**ABOUT THIS TASK:** The answer is the line with "## Candidate 1" and every line after it to the end of the listing, retyped exactly. Pictures do not belong in it.

**DATA TO EXAMINE:**
-.-.-

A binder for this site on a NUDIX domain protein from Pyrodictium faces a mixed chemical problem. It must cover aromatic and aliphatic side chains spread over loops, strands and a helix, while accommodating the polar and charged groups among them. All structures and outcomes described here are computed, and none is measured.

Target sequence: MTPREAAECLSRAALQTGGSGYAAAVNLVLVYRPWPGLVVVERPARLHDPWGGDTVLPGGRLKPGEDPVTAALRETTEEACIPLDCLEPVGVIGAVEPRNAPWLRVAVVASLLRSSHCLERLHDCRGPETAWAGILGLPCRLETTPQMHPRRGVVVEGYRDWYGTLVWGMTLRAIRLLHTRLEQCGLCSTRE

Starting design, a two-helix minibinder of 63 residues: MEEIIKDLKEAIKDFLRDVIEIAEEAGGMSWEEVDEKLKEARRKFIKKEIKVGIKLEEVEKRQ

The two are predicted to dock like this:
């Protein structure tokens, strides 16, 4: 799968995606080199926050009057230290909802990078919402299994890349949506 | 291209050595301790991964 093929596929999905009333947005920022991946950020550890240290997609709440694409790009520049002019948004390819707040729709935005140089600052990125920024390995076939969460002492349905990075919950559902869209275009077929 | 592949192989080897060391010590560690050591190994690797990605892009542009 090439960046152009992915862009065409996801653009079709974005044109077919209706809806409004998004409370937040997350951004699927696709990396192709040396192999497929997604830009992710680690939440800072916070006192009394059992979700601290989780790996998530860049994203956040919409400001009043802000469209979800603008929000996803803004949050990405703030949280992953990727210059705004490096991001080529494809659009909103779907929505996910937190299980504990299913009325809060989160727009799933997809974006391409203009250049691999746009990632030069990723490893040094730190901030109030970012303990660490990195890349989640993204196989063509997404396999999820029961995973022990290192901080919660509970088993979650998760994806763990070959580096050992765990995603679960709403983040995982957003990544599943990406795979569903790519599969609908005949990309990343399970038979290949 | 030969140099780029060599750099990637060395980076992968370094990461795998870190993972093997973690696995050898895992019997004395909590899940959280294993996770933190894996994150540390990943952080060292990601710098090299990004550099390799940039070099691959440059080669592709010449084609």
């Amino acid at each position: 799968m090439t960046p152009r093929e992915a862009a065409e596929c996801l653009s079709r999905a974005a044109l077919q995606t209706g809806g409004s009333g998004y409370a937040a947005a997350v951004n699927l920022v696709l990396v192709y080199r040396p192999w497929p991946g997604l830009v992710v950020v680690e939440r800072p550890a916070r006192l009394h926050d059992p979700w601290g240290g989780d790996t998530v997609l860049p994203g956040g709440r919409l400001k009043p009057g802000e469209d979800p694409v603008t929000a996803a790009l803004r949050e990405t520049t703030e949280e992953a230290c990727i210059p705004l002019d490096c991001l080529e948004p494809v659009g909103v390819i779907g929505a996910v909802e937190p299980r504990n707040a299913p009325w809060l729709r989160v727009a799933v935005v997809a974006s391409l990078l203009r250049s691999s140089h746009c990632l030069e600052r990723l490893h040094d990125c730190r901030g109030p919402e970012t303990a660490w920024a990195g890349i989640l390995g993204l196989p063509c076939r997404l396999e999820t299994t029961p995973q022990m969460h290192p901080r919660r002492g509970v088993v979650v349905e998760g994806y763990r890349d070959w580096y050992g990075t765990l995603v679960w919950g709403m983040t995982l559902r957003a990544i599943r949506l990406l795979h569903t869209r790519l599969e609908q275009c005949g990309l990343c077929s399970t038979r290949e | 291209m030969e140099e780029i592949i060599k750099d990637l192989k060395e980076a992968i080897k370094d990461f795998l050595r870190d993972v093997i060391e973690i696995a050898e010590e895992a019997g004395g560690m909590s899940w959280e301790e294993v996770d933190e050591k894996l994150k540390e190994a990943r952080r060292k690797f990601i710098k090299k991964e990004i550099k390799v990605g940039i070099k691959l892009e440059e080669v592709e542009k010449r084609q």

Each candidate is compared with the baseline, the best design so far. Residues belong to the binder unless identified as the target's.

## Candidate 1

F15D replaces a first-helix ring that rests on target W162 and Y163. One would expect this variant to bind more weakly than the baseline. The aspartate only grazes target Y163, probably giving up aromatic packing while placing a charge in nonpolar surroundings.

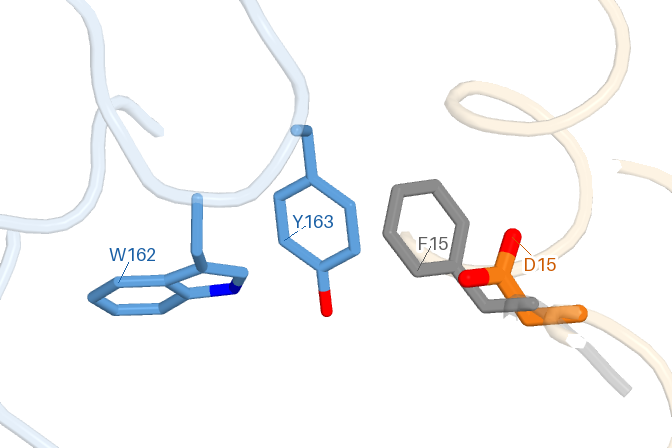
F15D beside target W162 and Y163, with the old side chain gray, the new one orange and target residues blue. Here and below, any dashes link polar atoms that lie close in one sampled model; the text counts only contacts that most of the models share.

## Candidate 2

-.-.-

**FINISHED EXERCISE:**
## Candidate 1

F15D replaces a first-helix ring that rests on target W162 and Y163. One would expect this variant to bind more weakly than the baseline. The aspartate only grazes target Y163, probably giving up aromatic packing while placing a charge in nonpolar surroundings.

F15D beside target W162 and Y163, with the old side chain gray, the new one orange and target residues blue. Here and below, any dashes link polar atoms that lie close in one sampled model; the text counts only contacts that most of the models share.

## Candidate 2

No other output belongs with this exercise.